= Rainy day fund =

Reserved amount of money used when regular income is disrupted

A rainy day or rainy day fund is a reserved amount of money to be used in times when regular income is disrupted or decreased in order for typical operations to continue. In the United States, the term is usually used to apply to the funds maintained by most U.S. states to help deal with budget shortfalls in years where revenues do not match expenditures. This is critical to the operations of most state and local governments, which are legally prohibited (either by a state constitution or state laws governing local governments) from operating in a deficit position and/or taking on debt other than for specific purposes (and usually limited to a specific level) or from spending in excess of cash on hand and expected revenue, meaning that services would have to be cut in the absence of reserve funds.

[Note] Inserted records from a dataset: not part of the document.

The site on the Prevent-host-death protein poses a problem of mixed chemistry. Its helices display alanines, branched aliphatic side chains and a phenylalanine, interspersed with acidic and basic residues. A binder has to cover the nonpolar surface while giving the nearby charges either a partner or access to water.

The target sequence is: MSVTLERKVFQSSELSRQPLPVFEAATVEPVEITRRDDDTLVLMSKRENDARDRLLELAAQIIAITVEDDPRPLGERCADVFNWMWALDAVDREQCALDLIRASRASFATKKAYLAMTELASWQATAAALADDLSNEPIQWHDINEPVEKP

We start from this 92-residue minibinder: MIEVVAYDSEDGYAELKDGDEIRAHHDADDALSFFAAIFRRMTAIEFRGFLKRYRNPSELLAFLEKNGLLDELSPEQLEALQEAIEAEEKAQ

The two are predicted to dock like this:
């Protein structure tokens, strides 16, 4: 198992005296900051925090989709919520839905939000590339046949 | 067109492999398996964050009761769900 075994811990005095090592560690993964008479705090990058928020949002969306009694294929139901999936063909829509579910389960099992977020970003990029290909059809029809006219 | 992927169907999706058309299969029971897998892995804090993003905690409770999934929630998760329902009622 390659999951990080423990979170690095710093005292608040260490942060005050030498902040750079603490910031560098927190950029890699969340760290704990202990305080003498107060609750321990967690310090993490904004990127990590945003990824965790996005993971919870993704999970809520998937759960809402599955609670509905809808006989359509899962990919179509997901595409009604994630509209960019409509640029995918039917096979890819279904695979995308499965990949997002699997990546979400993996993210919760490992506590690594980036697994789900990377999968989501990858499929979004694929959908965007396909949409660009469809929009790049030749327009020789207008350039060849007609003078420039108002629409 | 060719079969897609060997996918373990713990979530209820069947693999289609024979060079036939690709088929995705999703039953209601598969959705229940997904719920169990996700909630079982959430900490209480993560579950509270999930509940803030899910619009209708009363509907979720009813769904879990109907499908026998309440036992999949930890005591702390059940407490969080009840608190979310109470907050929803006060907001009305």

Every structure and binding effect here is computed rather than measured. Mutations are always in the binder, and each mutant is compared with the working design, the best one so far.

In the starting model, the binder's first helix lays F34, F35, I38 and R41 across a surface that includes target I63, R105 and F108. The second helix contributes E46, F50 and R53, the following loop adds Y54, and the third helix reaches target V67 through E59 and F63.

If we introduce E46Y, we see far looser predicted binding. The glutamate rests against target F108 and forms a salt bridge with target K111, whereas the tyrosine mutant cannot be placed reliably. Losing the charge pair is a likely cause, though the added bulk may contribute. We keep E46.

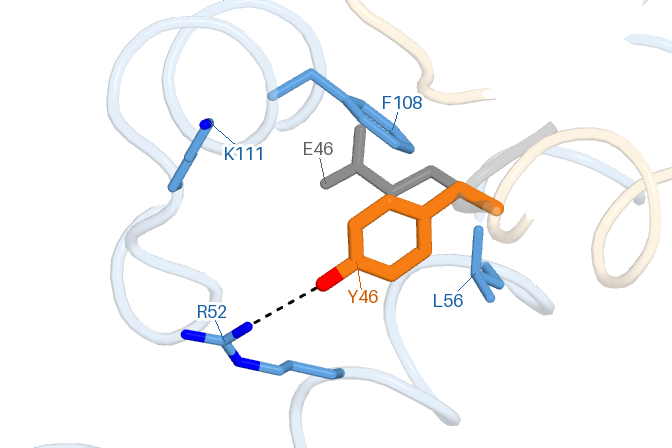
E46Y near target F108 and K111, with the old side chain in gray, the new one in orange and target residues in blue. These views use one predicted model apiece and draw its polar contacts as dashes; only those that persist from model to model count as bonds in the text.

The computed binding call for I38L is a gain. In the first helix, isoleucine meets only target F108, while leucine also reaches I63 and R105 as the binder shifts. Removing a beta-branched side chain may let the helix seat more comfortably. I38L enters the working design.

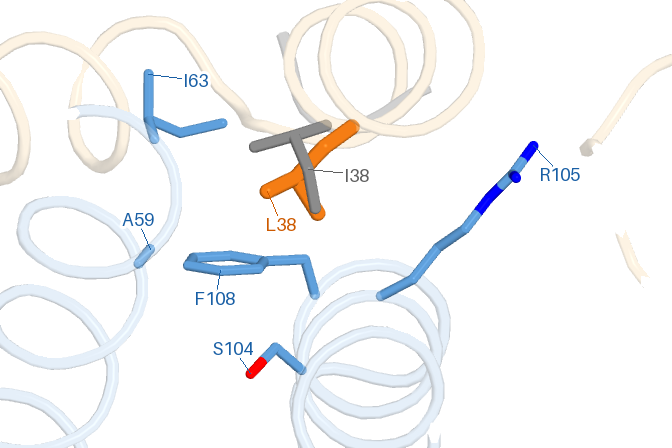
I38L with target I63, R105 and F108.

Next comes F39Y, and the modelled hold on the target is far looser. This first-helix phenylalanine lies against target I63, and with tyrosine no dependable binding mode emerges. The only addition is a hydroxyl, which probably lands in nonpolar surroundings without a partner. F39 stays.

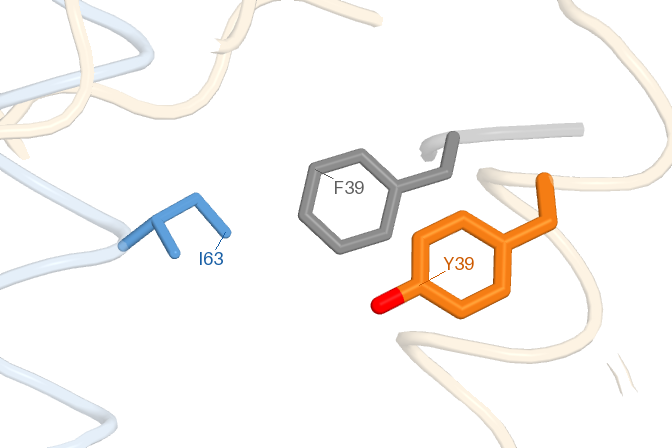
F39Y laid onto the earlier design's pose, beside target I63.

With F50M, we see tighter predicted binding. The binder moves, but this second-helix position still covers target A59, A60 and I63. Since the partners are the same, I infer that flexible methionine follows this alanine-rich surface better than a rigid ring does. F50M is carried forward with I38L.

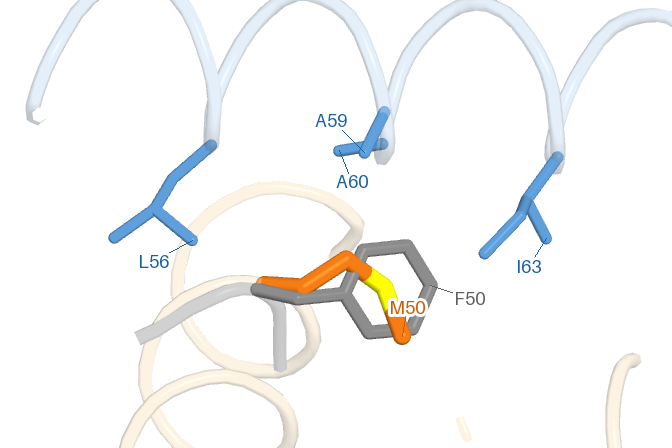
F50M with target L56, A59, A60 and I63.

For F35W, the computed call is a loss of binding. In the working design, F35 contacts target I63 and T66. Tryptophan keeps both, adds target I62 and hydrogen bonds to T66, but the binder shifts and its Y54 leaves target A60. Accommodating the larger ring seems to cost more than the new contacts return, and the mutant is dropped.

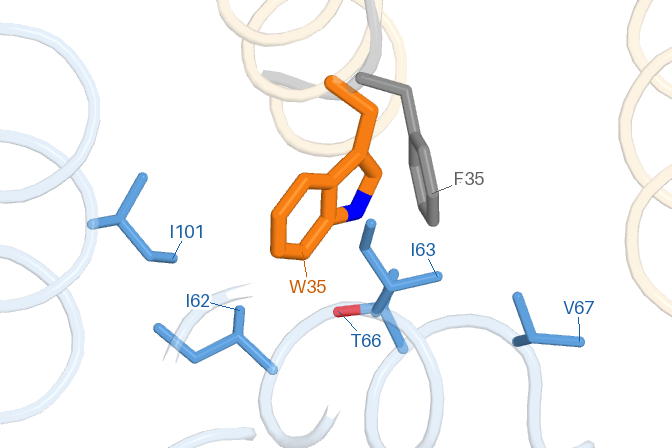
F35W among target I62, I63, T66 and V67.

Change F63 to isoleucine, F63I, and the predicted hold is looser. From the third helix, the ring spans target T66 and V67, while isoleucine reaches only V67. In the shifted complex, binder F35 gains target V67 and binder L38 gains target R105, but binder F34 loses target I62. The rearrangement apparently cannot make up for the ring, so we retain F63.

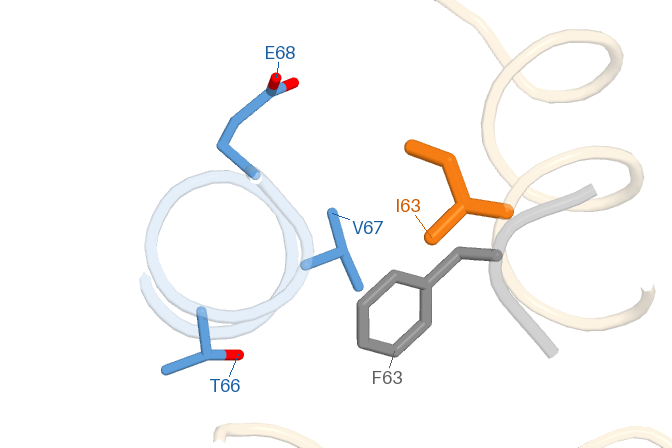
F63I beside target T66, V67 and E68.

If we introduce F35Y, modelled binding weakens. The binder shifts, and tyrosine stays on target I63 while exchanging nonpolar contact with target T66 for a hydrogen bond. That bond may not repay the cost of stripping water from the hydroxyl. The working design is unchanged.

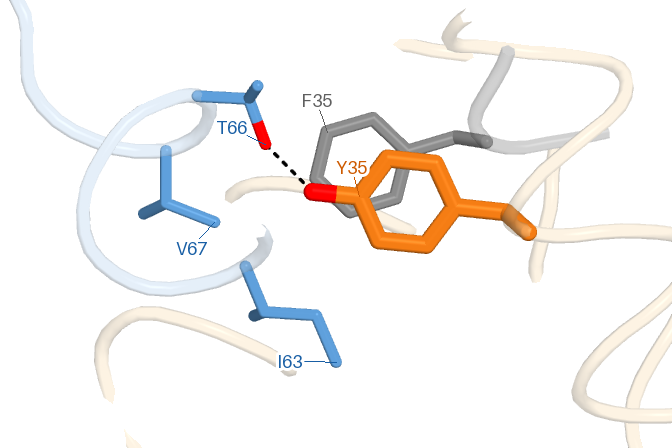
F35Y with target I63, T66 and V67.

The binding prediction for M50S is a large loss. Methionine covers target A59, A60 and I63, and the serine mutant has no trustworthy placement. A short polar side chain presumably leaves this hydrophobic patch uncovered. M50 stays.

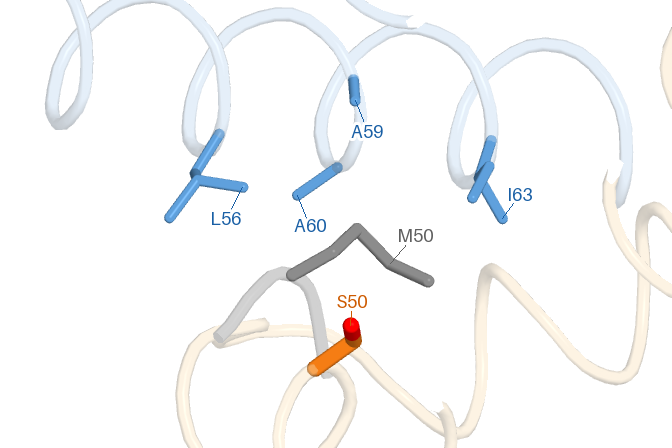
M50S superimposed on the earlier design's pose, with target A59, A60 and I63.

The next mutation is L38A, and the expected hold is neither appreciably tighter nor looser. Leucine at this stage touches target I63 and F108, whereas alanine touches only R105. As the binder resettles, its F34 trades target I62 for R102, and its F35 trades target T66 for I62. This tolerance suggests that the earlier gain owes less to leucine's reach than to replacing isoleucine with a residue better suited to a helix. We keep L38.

New York State Comptroller Thomas DiNapoli recommended in March 2010 that the state require that one half of surpluses be deposited into the rainy day fund. The Massachusetts rainy day fund has been the focus of tussles between the governor of Massachusetts and the Massachusetts General Court. Section 49-g of the Texas Constitution provides for that state's fund (officially called the "Economic Stabilization Fund") and caps the amount of the fund at $28.5 billion. Due to Texas' rapid economic growth, the actual fund balance has neared the cap.

Some research suggests developing a national rainy day fund for states might improve state credit ratings and reduce capital financing costs for states.